A wide shot of a ceramics studio, featuring students working with pottery wheels and other tools.

Past Shadow, Future Light by Hugo Juarez

The complex relationship of art to memorialization is as alive—and fraught—today as at any time in history. In this photographic study, Hugo Juarez reconsiders both the form and meaning of Henry Moore’s work commemorating the 25th anniversary of the first self-sustaining controlled nuclear reaction and installed in 1967 at the Chicago site of Enrico Fermi’s experiment.

While Moore’s art was part of the nuclear conversation, the beginning of the atomic age, Juarez’s honors his legacy at a time of renewed call for nuclear non-proliferation. Contemplating what once was and transforming it to something new, he further abstracts the work into a suite of images at once elegant and melancholy. Curves of the sculpture are accentuated; the play of shadows in the negative spaces highlight its internal forms. Here the age-long tradition of marshalling the beauty of art in the spirit of activism, Juarez honors the lives affected by nuclear arms and seeks to reintroduce the nuclear conversation into public consciousness.

Process

The compositions for Past Shadow, Future Light emerged organically out of Juarez’ documentary photographs of the Start a Reaction project, including photos of Nuclear Energy, Eiko Otake’s on-site development process, and the plaza itself.

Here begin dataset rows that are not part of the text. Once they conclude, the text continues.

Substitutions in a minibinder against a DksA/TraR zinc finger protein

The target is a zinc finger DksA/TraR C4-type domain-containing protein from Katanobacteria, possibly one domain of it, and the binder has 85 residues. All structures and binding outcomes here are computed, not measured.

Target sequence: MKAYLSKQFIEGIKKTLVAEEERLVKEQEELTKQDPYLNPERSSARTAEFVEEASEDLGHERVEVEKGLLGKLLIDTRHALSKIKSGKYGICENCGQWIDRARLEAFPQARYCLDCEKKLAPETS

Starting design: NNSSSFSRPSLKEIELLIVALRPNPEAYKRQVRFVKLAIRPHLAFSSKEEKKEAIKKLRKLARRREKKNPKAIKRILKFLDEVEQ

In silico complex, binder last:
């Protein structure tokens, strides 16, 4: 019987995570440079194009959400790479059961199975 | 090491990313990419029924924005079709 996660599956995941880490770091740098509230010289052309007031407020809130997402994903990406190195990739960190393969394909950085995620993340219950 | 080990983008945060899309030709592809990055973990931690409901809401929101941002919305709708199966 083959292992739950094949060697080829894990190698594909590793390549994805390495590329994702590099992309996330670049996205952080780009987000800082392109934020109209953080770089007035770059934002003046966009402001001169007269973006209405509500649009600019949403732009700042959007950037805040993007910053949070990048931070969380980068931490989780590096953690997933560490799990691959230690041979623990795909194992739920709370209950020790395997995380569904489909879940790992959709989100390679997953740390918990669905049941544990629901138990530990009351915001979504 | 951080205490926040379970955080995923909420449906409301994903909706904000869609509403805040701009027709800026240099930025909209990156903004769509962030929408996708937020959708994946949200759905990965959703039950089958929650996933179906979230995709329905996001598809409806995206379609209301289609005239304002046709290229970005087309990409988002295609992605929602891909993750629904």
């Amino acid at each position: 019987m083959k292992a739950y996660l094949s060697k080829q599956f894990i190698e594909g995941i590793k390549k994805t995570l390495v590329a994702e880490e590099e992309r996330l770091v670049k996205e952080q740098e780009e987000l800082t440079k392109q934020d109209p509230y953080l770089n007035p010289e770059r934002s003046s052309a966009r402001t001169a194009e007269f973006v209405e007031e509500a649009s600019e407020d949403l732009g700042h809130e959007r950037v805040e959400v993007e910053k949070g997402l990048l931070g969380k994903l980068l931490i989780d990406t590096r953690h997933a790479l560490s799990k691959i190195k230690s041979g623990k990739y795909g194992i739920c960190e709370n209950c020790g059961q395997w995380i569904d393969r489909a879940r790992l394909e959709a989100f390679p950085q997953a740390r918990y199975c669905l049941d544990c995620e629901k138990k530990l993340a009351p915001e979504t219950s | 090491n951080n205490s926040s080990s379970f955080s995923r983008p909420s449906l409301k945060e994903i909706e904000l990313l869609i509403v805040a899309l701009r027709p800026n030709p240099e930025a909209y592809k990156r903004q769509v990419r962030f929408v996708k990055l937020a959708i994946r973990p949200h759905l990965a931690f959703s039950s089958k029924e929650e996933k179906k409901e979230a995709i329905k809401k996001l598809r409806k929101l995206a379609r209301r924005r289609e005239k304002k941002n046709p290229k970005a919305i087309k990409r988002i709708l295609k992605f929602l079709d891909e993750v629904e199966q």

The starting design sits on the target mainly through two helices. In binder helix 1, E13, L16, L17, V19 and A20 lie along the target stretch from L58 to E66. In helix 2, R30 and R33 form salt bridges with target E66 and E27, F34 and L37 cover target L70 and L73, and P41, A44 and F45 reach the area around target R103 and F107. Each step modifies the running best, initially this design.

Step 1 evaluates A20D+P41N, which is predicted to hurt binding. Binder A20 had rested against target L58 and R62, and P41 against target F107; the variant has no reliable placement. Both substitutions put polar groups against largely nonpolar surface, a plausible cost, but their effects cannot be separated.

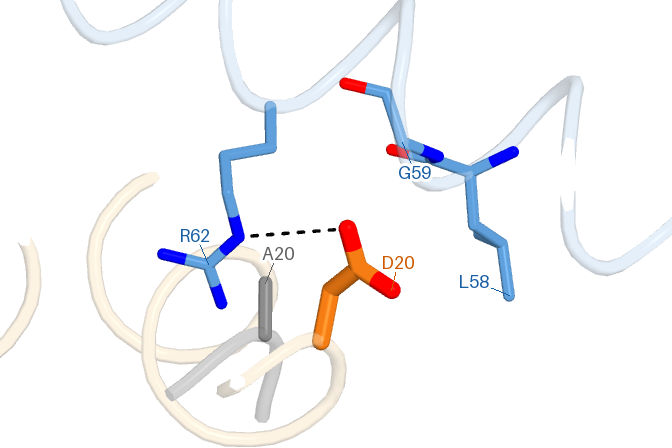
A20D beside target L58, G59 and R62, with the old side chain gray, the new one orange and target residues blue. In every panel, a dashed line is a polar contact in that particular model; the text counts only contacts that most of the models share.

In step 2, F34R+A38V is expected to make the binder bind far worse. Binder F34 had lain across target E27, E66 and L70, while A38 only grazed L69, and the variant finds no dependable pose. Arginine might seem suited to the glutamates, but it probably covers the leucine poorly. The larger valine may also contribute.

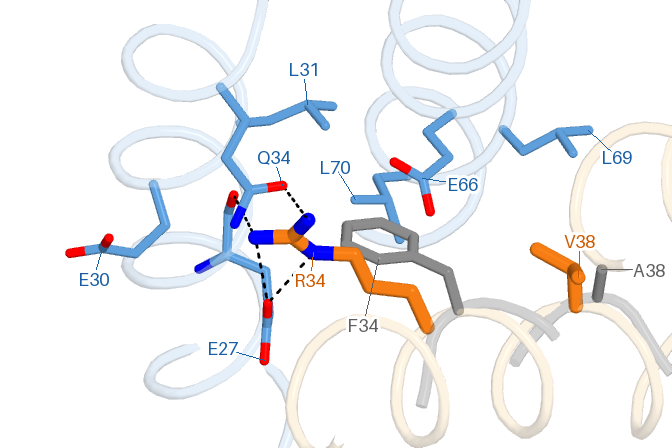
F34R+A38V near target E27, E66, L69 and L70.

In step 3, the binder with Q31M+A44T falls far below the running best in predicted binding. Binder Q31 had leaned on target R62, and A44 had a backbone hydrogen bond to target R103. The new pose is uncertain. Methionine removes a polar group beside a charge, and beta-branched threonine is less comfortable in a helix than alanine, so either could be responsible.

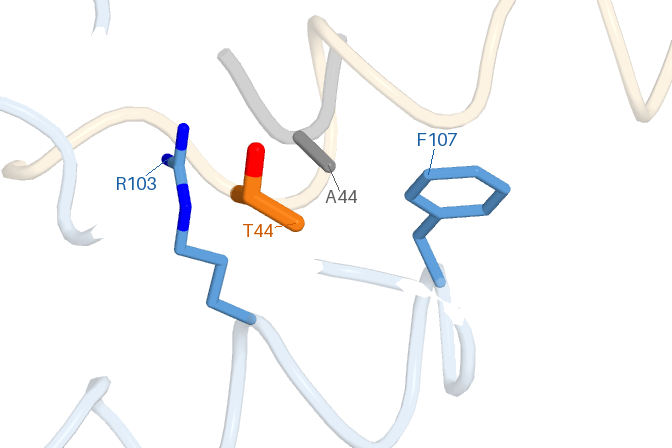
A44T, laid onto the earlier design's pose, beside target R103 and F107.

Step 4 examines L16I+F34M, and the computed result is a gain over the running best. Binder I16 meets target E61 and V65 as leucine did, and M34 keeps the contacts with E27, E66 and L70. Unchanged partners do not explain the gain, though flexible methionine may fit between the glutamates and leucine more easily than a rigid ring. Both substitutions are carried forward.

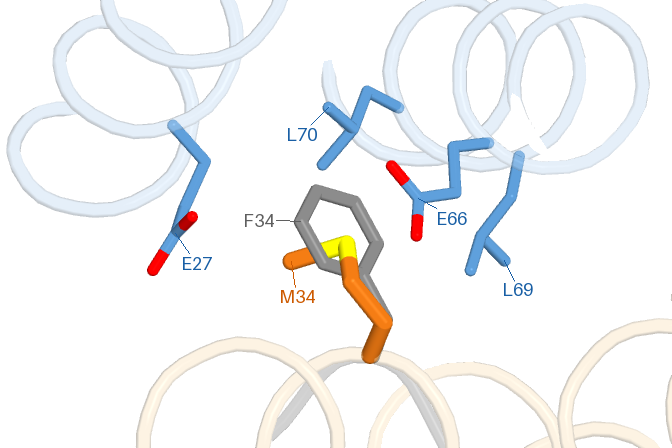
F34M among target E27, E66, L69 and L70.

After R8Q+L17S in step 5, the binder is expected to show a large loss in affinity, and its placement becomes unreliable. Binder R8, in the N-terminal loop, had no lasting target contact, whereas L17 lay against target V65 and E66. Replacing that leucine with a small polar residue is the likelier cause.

Every angle was explored, with particular attention paid to the at times subtle, at times overt narratives of Moore and Otake. With a keen eye for the interplay between light and shadow on the reflective bronze of Moore’s sculpture, the undulation of negative and positive space, the tension between abstraction and legibility, these early snapshots capture an artist searching for a vantage that is at once daunting and intimate.

Meta-abstraction

Combining transhistorical site-specificity with a type of international visual modernism very much rooted in a particular period, Henry Moore’s Nuclear Energy was an abstract representation of the dawn of the nuclear age that operated, and indeed still operates, at the nexus of many different places and times. These photographic works by Hugo Juarez represent dual layers of abstraction — abstractions of an abstraction — that further complicate the sited-ness of both Chicago Pile-1 and Moore’s sculpture.

Although the visual similarities between an atomic mushroom cloud and Nuclear Energy are striking, Moore insisted that the work was not representational in the traditional sense, but rather was meant to evoke a host of images and emotions, an affective toolkit including concepts of protection, potentiality, and the womb. Past Shadow, Future Light plays on these same affective strategies, bringing us closer to Moore’s sculpture, both literally and figuratively, as well as to the site, to its contested history, and to the specter of the nuclear age that was let loose by Enrico Fermi in 1945.

Structure

Much like the physical construction of Nuclear Energy, pieced together from precast geometric solids, Juarez’ suite of images represent modular components that become more than the sum of their parts. This emergent quality is not immutable, however — because while the structural order of Moore’s piece is fixed in the process of its installation, Past Shadow, Future Light allows for the arranging and rearranging of its constituent parts, becoming different topographies, different shadows and different light, with every shuffling of the cards.